Par parenthèse (M le Maudit m'y fait penser), je trouve cocasse dans le paysage gastronomique hexagonal, ces cavistes-à-manger toujours très inquiets pour le vin, au niveau des "intrants", enculant toutes les mouches dans un rayon de dix kilomètres, mais qui après vont vous servir sans états d'âmes le tartare à base de minerai de viande de Davigel ou le célèbre parmentier de canard de Brake. Visiblement, il n'y a que le liquide qui empoisonne… Je voyais ainsi récemment Cyril Bordarier, l'inventeur de la cave-à-manger, dont on adora Le verre volé parisien poser gentiment dans Culin'R, le magazine foodiste d'Unilever Food Solutions (par ailleurs grand sponsor d'Omnivore). C'est le monde comme il va, où à défaut d'avoir des convictions, des idées, on a des postures. Où l'art de la glisse, du surf, s'est imposé, avec ses valeurs. Ou derrière les discours enflammés…

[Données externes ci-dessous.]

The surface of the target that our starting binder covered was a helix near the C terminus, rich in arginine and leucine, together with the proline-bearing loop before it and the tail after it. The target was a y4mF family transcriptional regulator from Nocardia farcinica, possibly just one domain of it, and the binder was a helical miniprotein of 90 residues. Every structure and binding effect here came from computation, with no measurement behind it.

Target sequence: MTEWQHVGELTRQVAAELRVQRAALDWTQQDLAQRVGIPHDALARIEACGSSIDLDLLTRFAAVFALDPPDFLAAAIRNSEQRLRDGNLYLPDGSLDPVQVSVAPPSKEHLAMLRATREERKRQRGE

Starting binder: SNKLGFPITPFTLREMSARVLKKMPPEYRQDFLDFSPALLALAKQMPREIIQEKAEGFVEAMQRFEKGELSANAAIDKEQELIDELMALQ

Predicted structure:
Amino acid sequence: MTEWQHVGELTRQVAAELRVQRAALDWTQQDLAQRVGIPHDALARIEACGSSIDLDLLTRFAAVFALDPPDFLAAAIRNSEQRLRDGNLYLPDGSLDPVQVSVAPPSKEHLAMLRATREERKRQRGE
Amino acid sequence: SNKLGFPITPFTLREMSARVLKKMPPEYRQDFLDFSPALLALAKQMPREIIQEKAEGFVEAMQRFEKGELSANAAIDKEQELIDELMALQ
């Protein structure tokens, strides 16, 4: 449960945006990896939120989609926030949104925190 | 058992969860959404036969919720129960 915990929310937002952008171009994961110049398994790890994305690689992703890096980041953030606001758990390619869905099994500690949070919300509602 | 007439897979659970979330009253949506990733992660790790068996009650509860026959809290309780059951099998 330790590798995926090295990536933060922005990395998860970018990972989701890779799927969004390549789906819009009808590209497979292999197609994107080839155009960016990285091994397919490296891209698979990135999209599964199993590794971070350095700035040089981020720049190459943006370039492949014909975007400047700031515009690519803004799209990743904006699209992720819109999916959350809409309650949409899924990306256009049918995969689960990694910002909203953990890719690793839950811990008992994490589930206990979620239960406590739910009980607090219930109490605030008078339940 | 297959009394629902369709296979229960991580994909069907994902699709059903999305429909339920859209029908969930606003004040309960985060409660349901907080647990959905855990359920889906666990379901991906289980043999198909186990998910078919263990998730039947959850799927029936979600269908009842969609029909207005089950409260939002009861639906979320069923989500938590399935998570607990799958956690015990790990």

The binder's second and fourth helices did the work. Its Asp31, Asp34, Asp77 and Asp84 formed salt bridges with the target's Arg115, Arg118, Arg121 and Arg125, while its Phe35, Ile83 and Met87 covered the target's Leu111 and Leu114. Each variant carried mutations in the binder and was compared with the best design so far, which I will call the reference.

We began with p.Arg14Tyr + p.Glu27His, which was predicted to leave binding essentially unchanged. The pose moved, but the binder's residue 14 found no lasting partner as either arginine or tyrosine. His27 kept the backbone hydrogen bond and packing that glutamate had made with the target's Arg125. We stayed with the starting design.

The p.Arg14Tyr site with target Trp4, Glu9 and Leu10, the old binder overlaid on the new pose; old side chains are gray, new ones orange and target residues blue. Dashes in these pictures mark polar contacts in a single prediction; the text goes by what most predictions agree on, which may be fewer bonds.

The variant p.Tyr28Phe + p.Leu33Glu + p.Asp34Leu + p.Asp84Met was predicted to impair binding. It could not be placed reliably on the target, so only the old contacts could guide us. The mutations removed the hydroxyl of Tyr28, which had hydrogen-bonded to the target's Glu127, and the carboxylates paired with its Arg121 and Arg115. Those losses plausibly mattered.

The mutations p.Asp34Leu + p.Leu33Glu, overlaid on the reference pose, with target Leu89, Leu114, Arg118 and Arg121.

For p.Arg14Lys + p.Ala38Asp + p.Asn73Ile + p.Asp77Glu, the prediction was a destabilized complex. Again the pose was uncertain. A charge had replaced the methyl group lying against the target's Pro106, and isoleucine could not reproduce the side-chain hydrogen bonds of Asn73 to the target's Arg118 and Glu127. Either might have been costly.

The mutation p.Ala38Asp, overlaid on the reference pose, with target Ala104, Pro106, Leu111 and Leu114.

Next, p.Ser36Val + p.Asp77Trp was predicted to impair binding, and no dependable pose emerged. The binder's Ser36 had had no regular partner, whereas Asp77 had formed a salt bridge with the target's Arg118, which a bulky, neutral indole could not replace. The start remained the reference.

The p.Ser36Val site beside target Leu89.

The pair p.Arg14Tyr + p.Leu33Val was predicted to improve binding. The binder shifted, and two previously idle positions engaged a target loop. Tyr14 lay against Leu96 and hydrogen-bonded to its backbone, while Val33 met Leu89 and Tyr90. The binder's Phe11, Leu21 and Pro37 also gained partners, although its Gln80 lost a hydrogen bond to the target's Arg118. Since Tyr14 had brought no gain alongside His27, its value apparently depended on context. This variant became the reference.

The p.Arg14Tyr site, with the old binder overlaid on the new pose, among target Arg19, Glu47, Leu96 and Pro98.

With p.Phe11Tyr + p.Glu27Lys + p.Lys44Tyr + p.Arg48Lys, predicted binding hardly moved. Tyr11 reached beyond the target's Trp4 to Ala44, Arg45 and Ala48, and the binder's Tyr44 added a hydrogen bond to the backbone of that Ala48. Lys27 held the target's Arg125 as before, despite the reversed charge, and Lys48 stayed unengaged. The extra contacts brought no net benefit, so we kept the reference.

La morue, bien que pauvre (ou en tout cas considérée comme un plat de pauvres), sait, elle, rester digne. Fuyez celle qui tapine sous les néons glauques. Surtout pour cette esqueixada qui vous la dévoilera nue et que vous arrangerez comme vous voulez. En saison, si ça vous chante, mettez-y de la tomate, du poivron, de l'oignon doux, mais encore une fois, pour la morue, ne transigez pas. À Bordeaux, par exemple, j'ai remarqué, depuis que la mairie de Bègles s'est davantage inquiétée de faire pousser des hypermarchés que de protéger ses pendilles, que les Portugais ne faisaient pas mentir les légendes et demeuraient des intermédiaires fiables. Pas qu'à Bordeaux d'ailleurs.
Vous serez en tout cas enchantés par cette recette qui peut faire apprécier ce poisson à des gens qui ne goûtaient pas son côté plâtreux, un fois (trop) cuit, ou pire, bouilli.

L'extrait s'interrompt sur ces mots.